La justicia se ha transformado en campo de batalla de la lucha política y pone a la corrupción en el centro de la escena en Argentina. El Kirchnerismo logró que una jueza afín (Vázquez), sea electa para presidir el Consejo de la Magistratura, por una mayoría de 7 a 6, que definió el voto de ella misma a su favor. Para designar o remover jueces hacen falta dos tercios, pero con la mayoría simple que hoy tiene el oficialismo se pueden imponer sanciones disciplinarias y manejar los fondos asignados al Poder Judicial. A ello se agrega que el 3 de diciembre, la Cámara de Diputados daría sanción definitiva a la reforma del Código Procesal Penal, que otorga más poder a la Procuradora -hoy alineada con el Kirchnerismo-, a los fiscales que ella controla en detrimento de los jueces y que le permite designar 17 fiscales generales más y 1.700 empleados judiciales nuevos.

La justicia, a través de la Asociación de Magistrados que representa a los jueces, está reaccionando, y el apoyo que ha dado al Juez Bonadío que investiga las irregularidades en la empresa de la Presidenta que administra sus hoteles en Calafate (Hotesur), es una manifestación al respecto. Pero la cuestión es que este conflicto entre los poderes Ejecutivo y Judicial vuelve a poner el tema de la corrupción en el centro de la escena política.

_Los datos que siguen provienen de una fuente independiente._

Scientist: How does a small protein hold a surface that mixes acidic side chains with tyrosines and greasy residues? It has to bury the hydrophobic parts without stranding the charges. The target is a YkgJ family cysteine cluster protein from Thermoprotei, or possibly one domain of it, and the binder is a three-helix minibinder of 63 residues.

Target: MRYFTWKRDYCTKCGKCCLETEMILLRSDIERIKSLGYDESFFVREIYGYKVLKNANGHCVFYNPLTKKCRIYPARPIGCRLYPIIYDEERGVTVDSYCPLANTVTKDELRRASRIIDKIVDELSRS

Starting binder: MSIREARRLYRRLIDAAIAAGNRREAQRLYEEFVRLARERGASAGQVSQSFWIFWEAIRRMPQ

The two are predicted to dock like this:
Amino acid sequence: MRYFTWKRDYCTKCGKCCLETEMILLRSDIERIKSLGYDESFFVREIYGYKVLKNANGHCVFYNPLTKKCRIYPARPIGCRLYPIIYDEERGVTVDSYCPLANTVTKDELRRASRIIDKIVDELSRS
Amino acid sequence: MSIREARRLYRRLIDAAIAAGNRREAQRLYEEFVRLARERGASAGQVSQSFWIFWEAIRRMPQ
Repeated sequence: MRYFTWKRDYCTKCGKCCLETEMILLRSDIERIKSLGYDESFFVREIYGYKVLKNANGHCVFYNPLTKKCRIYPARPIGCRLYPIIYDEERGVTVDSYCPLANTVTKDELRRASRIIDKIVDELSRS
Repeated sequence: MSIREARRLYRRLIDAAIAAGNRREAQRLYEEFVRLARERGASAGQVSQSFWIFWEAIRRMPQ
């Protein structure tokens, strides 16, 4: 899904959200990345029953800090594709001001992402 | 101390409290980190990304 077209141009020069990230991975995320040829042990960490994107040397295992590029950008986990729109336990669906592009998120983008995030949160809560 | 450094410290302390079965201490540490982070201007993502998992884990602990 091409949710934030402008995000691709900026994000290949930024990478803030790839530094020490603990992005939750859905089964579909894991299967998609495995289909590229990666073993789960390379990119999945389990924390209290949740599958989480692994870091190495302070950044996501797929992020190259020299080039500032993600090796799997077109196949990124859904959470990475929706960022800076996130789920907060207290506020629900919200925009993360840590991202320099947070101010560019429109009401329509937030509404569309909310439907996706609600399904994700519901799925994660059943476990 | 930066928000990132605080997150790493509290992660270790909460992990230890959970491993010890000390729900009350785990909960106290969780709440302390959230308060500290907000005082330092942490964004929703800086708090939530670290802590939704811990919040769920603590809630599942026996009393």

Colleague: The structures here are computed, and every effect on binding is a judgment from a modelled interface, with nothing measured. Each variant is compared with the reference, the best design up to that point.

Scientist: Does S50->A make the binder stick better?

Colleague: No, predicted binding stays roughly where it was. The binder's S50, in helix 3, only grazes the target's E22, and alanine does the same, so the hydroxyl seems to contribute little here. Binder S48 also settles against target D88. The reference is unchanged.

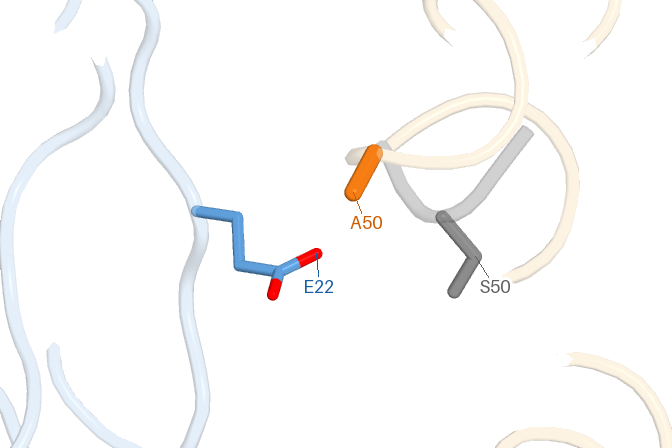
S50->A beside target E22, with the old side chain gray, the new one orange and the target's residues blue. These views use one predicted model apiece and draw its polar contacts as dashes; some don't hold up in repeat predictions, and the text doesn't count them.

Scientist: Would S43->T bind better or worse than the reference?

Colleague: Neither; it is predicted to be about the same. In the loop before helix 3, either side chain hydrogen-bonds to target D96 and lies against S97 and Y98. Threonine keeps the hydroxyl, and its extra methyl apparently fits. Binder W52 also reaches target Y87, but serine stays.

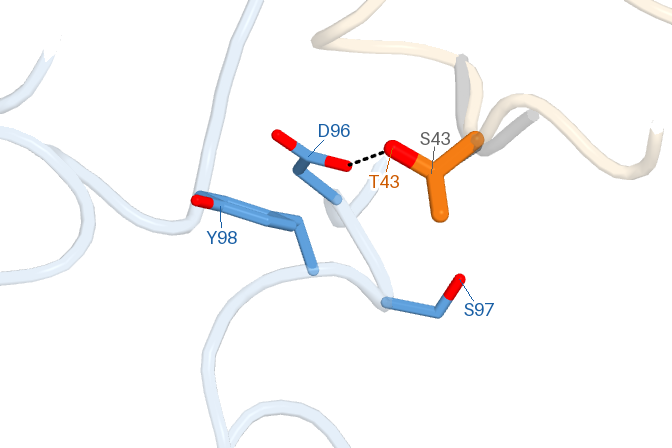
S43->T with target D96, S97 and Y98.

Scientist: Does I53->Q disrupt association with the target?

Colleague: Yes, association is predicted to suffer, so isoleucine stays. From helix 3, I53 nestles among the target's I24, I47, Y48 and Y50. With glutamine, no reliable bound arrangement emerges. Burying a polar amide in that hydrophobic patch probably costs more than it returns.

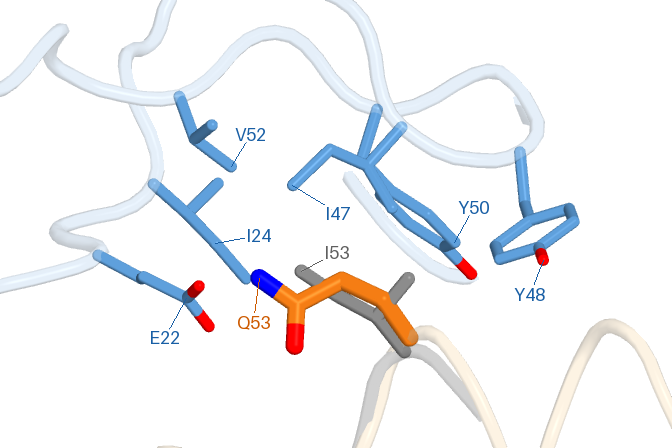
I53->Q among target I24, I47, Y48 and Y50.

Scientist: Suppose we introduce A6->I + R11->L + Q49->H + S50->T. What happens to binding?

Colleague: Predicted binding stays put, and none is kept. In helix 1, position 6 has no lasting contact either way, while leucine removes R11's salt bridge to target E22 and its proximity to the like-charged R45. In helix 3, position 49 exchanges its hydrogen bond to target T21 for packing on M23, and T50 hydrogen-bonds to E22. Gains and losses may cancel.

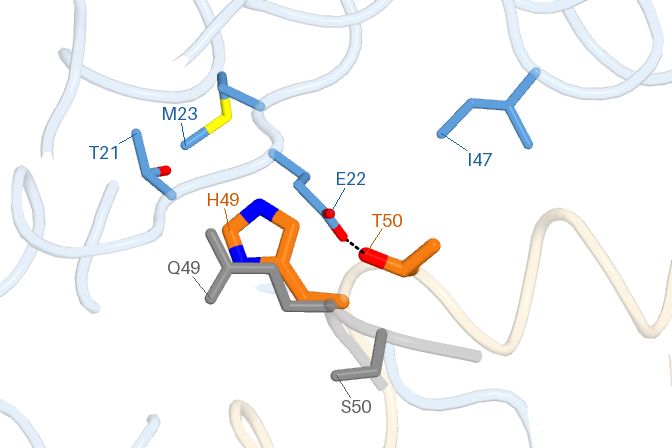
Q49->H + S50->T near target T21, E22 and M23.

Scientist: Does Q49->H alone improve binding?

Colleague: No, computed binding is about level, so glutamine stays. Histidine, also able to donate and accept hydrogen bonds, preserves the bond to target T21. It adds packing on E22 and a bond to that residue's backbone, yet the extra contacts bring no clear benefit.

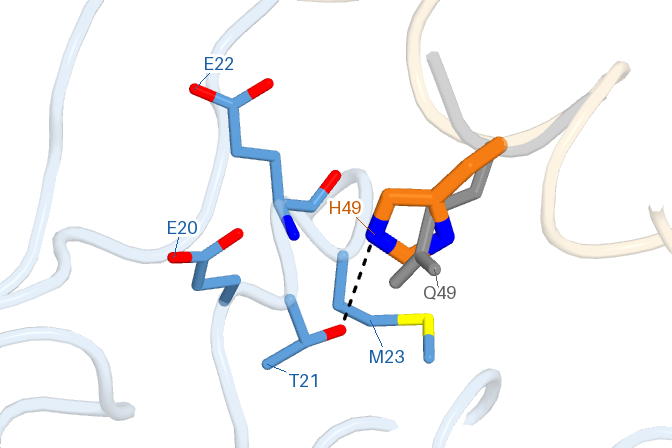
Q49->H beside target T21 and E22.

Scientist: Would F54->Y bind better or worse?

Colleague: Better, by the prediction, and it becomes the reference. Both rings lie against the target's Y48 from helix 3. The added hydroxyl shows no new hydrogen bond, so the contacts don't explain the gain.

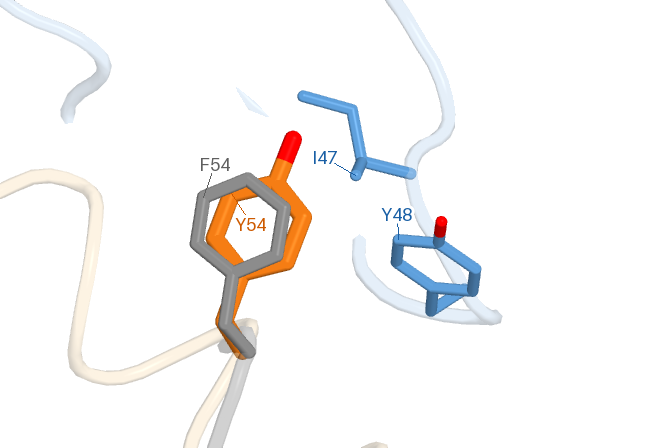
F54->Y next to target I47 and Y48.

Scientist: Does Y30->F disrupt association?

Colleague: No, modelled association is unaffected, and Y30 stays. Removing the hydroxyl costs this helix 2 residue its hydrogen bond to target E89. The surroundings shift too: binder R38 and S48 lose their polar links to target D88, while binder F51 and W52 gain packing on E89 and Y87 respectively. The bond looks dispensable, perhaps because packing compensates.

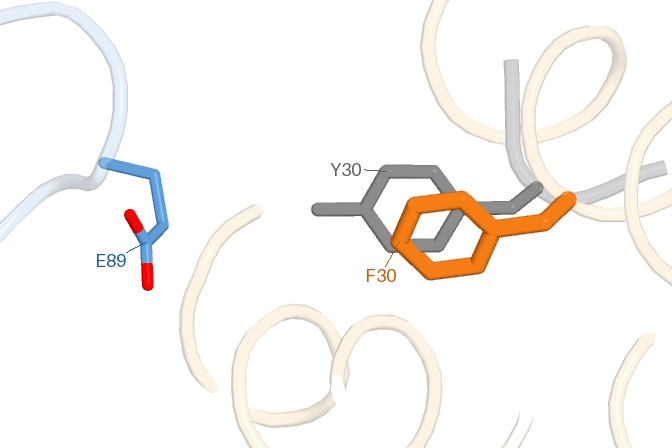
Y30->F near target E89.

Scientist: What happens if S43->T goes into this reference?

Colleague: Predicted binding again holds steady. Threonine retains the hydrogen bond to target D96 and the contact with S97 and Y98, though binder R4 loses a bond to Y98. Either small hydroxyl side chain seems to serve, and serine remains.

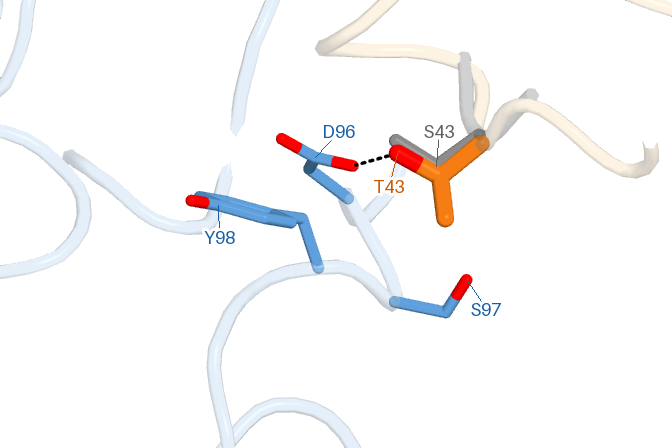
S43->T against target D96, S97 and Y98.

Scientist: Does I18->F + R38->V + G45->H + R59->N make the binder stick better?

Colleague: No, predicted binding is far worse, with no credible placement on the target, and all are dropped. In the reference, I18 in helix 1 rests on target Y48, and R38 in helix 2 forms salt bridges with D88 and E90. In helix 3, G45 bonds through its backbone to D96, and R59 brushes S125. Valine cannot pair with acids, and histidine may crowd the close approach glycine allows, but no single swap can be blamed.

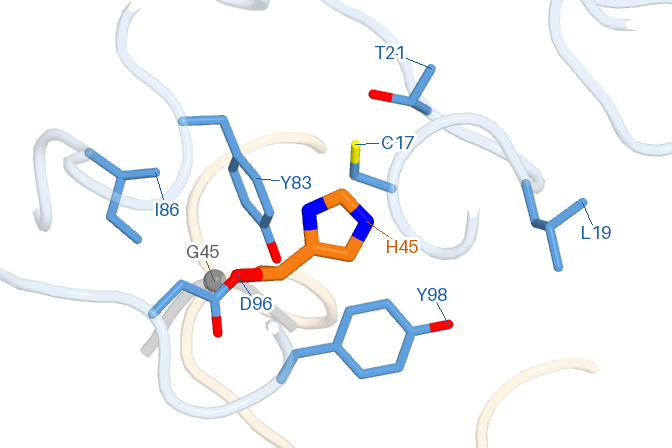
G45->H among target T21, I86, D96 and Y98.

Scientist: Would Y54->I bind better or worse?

La lucha en torno a Juez Bonadío anticipa el escenario que puede enfrentar el Kirchnerismo si deja el poder en 2015. A un año de la finalización del segundo mandato de Cristina Kirchner, si los jueces ya comienzan a avanzar en las causas de corrupción contra la propia Presidenta y su hijo, como es en este caso, la situación puede complicarse aún más en 2016. La denuncia que investiga Bonadío fue presentada hace un par de semanas por una dirigente importante de la oposición, como es Margarita Stolbizer. La decisión de la Inspección General de Personas Jurídicas (IGJ) de intentar cerrar las irregularidades -que incluyen no haber presentado balances desde 2010- con una multa “severa” de sólo 3.000 pesos argentinos, difícilmente terminará con la denuncia que apunta al lavado de dinero como acusación central.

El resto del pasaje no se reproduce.